What Causes Periodic Limb Movement Disorder?
The cause of PLMD is unclear. Some researchers suggest PLMD is caused by reactions in the brain, while others suggest it might originate in the spinal cord. It may also be associated with circulatory problems. PLMD is often seen in patients with kidney disease, metabolic disorders, rheumatoid arthritis, pregnancy, or circulatory problems.
PLMD becomes more common as people age – around 34% of people over the age of 60 have PLMD. It occurs in men and women equally. This disorder is not very common in people under 30 years of age. Many people with PLMD also have Restless Legs Syndrome.
How is PLMD Diagnosed?
To diagnose PLMD, leg movements are recorded during sleep. Sensors placed over the calf muscle record the number of leg movements during each hour of sleep. This is called the Periodic Limb Movement index. If this index is greater than or equal to five, i.e., leg movements occurred at least five times an hour, then the diagnosis of PLMD is made.
Many people with PLMD do not require treatment because they sleep soundly and do not suffer from excessive daytime sleepiness or insomnia. For light sleepers, consulting with a personal doctor or a sleep specialist is recommended if symptoms of PLMD interfere with daily activities. PLMD is commonly associated with Restless Legs Syndrome (RLS), daytime sleepiness, and fatigue.
Relaxation therapy and good sleep practices encourage sound sleep in some PLMD patients. Refer to Sleep Tips for Successful Sleep for behaviors that help improve sleep.
The first step in treating any sleep disorder is to ascertain any underlying causes. Anemia, diabetes, or the use of certain antidepressants can contribute to leg movements. Often treatment of these underlying problems can relieve the symptoms of PLMD.
Various medications may help the person suffering from PLMD. Sleeping pills prevent the sleeper from frequent awakenings, but do not subdue the leg movements. Painkillers reduce the number of leg movements, but have little effect treating insomnia.

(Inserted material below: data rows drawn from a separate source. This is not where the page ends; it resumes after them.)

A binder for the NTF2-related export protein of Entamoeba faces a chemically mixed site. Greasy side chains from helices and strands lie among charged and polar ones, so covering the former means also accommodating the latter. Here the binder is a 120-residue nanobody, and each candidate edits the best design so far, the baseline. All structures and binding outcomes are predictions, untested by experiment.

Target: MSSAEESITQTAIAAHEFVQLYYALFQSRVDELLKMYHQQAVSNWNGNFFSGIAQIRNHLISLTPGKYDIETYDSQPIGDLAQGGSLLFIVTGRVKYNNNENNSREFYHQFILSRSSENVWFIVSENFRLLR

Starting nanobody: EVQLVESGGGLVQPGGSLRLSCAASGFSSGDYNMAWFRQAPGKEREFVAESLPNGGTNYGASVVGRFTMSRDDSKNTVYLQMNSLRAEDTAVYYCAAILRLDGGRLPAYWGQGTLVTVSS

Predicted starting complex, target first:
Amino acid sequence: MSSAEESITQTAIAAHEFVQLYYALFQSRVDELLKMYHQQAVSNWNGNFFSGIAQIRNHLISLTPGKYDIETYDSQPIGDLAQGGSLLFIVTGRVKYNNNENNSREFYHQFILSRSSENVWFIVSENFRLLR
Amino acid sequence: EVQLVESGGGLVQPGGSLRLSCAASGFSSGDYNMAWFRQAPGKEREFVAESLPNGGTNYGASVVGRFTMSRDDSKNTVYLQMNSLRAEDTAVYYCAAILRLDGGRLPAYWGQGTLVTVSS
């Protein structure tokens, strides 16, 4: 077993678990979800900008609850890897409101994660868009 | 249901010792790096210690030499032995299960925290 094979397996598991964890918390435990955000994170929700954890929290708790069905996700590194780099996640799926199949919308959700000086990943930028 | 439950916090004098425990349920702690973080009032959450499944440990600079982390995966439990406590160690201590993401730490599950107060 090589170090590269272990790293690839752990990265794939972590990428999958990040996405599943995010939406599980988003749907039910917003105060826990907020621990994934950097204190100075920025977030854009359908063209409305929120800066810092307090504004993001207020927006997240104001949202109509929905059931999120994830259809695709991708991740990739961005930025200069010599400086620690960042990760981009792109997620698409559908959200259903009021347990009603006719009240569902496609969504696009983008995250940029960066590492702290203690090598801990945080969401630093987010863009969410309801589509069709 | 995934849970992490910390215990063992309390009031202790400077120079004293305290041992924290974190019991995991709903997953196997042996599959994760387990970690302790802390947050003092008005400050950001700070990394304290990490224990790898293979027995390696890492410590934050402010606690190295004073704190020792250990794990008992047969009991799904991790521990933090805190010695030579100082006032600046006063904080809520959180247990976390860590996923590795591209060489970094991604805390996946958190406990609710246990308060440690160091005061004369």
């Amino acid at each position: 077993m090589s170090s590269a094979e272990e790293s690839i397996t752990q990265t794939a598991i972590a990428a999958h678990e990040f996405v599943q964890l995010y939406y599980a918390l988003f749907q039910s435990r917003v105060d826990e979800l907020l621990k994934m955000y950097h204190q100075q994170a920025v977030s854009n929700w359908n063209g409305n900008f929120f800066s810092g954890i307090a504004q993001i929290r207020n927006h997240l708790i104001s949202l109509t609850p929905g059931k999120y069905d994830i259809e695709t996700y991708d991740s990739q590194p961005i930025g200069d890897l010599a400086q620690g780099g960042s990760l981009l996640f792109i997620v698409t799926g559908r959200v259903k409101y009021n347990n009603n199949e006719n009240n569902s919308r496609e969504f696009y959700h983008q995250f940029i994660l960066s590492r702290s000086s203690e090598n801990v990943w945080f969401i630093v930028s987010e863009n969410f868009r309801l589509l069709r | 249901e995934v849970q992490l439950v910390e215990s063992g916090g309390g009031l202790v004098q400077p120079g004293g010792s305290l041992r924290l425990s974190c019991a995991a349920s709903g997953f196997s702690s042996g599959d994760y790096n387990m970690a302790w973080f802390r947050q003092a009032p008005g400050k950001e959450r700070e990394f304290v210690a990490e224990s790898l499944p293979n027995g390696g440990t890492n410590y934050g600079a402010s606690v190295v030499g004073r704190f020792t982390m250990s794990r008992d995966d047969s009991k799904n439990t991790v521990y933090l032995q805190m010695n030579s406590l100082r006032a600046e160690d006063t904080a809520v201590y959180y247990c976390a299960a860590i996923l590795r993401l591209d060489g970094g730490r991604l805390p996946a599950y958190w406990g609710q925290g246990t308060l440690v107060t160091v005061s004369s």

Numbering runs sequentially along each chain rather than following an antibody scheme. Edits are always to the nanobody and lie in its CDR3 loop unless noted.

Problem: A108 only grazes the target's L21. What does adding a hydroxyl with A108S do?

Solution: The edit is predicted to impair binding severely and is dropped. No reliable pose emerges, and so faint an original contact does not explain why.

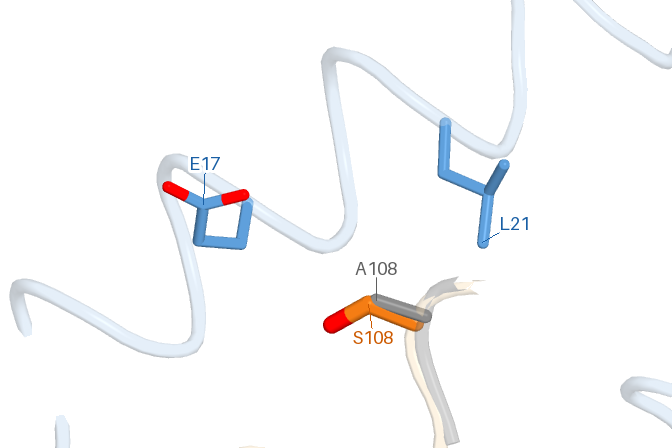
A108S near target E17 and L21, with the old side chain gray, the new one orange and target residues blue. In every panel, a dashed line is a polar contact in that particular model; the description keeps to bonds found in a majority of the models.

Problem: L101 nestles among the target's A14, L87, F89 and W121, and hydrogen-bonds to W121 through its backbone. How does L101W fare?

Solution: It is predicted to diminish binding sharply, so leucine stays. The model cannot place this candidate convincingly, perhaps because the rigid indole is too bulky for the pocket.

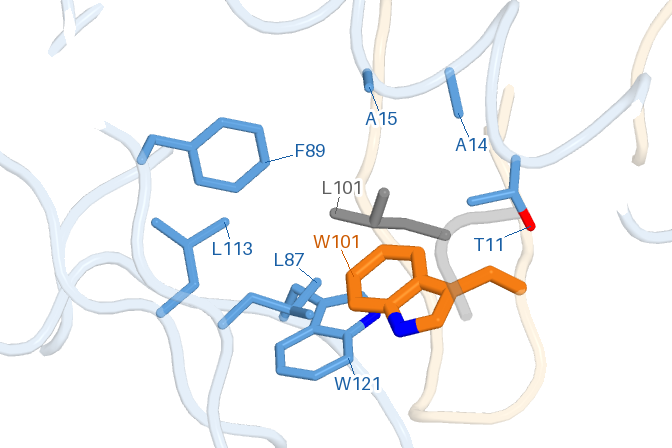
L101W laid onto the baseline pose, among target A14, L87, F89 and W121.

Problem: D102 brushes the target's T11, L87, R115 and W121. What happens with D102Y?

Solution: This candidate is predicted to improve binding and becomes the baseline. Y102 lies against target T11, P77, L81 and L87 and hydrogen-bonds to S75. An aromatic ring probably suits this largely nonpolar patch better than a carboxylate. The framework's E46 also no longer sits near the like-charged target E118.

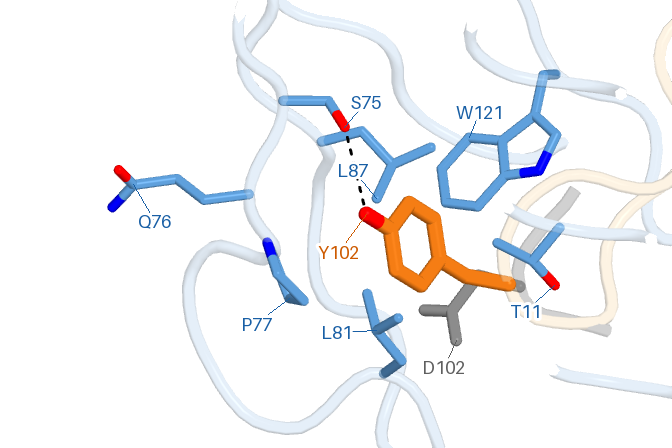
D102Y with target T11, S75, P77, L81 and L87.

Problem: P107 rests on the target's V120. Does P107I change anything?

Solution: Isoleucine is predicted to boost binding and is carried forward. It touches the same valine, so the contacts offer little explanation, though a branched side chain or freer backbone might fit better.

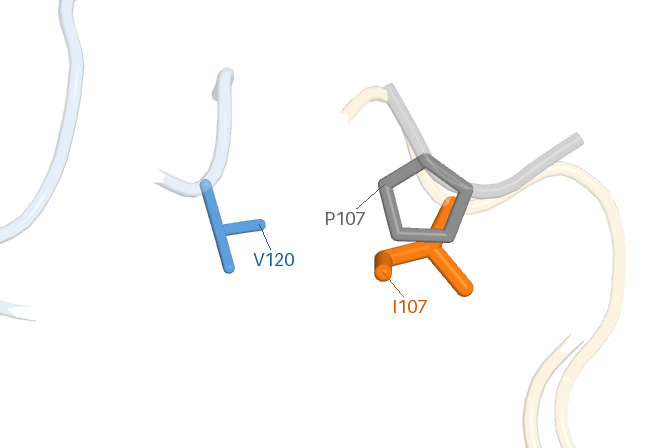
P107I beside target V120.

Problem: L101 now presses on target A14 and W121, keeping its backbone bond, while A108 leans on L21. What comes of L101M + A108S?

To date, drugs used to treat Parkinson’s disease seem to be the most effective – they treat both the movements and the insomnia. Drugs such as Sinemet (carbidopa or levodopa) and Mirapex (pramipexole dihydrochloride) are commonly used in this regard. Their side effects are minimal. However, the effects of long-term use in younger adults are unknown. Because PLMD is usually not treated with medication unless in combination with RLS and other symptoms, refer to “How is RLS Treated?” in the Introduction to Restless Legs Syndrome.
Vitamin and mineral supplements have shown to have some success treating PLMD. However, this treatment has not been proven clinically. Vitamin E may alleviate PLMD symptoms if poor peripheral circulation is the cause. Relaxation therapy and good sleep practices encourage sound sleep in some PLMD patients.